Thousands of Australian bees are getting tagged for research


Thousands of Australian bees are getting tagged for research

Approximately 5,000 bees are receiving RFID tags like this one

Bees are integral to the pollination of major crops around the world, so the more that we understand how they go about their business, the better we can facilitate the process and thereby boost yields. With this in mind, scientists from Australia's Commonwealth Scientific and Industrial Research Organisation (CSIRO) are taking the unprecedented step of equipping up to 5,000 honeybees with RFID (radio frequency identification) tags.

The flat, square tags measure 2.5 mm per side, and are being affixed with adhesive to the backs of bees in Hobart, Tasmania. The insects are first placed in a refrigerator to temporarily subdue them, and are then released when they awake after a few minutes. According to the researchers, the tags don't appear to impact the bees' ability to fly or perform other duties.

Once they've rejoined their hives, the bees will recommence joining in the daily swarming flights to nearby crops or other sources of pollen. As they travel, they'll pass by stationary checkpoints, that will detect the signals emitted by the tags. That data will be transmitted back to a central computer, which will assemble it all into a three-dimensional model, showing the scientists where all the bees are at what times.

The flat, square tags measure 2.5 mm per side, and are being affixed with adhesive to the ...

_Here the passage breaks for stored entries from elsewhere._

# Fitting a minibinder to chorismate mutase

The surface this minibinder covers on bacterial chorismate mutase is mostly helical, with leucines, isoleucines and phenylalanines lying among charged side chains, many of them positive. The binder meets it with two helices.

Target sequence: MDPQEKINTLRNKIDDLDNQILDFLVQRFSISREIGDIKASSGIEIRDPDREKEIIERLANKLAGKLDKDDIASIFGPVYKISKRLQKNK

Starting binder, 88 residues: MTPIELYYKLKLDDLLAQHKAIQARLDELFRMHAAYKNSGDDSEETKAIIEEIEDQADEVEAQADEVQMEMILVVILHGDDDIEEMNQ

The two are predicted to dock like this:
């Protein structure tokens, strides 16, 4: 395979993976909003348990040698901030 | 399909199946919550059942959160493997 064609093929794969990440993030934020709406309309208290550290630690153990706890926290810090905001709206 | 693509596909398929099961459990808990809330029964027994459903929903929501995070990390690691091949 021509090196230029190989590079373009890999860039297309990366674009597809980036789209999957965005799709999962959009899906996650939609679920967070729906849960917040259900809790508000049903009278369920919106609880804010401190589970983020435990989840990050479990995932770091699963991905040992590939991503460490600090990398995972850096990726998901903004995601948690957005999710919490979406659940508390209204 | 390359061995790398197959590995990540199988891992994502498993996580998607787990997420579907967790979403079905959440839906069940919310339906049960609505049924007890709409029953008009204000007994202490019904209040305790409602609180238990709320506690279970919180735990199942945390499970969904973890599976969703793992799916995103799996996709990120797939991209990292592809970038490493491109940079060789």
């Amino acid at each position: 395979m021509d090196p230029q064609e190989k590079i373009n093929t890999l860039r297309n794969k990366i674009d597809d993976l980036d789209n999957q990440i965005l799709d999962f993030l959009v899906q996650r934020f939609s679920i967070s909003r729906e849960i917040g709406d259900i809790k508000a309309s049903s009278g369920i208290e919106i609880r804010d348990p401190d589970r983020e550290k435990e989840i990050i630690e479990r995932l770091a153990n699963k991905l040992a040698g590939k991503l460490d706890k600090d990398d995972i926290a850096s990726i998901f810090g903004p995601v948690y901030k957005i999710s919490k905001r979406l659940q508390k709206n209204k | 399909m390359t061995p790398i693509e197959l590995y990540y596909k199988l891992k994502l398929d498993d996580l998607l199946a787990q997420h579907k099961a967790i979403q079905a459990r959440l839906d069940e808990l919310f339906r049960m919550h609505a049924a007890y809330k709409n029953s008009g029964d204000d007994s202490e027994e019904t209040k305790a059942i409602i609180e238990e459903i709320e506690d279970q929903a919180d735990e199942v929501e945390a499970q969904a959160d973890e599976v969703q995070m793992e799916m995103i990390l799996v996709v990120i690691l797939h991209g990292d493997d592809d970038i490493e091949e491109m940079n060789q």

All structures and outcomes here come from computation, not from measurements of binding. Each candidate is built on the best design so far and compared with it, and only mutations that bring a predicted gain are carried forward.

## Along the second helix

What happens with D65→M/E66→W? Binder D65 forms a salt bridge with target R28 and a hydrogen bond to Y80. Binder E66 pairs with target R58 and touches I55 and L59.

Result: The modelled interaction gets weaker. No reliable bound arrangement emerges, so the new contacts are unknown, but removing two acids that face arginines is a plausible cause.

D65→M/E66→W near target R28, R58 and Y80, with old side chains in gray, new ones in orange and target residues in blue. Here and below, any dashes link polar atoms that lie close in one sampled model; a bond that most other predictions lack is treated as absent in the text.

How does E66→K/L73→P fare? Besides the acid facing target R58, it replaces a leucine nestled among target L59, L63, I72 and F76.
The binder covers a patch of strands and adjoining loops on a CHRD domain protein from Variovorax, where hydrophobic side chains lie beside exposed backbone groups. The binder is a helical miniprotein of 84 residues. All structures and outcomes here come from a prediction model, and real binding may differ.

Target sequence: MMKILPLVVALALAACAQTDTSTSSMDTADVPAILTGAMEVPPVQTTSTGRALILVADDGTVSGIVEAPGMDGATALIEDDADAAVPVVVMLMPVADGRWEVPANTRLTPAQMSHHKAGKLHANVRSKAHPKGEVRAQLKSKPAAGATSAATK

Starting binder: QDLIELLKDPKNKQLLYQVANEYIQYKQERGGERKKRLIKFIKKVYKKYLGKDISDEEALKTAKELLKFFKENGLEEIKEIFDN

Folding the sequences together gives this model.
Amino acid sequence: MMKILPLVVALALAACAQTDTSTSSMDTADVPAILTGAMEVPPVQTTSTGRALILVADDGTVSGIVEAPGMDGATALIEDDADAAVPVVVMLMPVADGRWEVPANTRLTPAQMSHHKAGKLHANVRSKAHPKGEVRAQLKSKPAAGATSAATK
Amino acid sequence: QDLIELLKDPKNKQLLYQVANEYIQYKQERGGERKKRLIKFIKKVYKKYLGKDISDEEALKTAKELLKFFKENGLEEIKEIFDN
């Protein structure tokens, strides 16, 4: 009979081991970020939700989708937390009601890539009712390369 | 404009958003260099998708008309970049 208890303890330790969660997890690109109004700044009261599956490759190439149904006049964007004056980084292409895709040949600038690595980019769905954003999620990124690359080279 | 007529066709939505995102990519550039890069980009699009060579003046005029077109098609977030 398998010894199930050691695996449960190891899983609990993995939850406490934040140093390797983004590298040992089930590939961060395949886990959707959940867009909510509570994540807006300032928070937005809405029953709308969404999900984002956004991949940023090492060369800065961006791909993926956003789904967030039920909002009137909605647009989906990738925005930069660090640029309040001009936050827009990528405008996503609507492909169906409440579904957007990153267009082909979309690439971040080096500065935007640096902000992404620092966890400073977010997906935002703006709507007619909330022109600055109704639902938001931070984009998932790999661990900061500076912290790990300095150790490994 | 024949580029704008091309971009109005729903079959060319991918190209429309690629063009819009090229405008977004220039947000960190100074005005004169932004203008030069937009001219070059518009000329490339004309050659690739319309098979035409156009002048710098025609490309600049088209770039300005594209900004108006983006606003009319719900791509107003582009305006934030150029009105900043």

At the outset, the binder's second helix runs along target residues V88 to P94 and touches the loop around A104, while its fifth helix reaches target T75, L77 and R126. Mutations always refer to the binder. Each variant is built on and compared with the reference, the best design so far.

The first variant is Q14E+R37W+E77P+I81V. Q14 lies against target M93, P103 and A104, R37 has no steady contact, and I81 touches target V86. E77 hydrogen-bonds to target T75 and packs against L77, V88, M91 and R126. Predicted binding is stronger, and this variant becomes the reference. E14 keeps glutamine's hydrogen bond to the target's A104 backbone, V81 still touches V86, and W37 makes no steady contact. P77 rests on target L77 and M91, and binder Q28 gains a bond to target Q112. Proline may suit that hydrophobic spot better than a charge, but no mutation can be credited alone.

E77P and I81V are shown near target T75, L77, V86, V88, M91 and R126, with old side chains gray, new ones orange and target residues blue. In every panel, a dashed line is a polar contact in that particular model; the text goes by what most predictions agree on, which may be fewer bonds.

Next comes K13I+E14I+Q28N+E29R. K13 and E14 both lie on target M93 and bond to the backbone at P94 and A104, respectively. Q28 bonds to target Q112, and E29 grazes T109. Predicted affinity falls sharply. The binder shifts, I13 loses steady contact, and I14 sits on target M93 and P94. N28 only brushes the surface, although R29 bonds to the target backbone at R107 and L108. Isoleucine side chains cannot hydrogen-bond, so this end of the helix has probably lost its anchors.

Along with allowing farmers and other people to better understand bee behavior – and thus make sure that conditions are optimal for pollination – the study is also intended to determine how various factors can negatively affect them. In some cases, for instance, bees feeding on chemically-treated crops will be monitored. If their behavior differs significantly from that of other bees, it should show up in the models.

It is hoped that by learning more about such factors, we may come closer to fully understanding Colony Collapse Disorder – a worldwide phenomenon in which all the worker bees in one colony spontaneously disappear. Australia is currently unaffected by the disorder.

Down the road, the scientists plan on further miniaturizing the RFID tags to one square millimeter in size, so they can be affixed to other pollinating insects such as fruit flies and mosquitoes.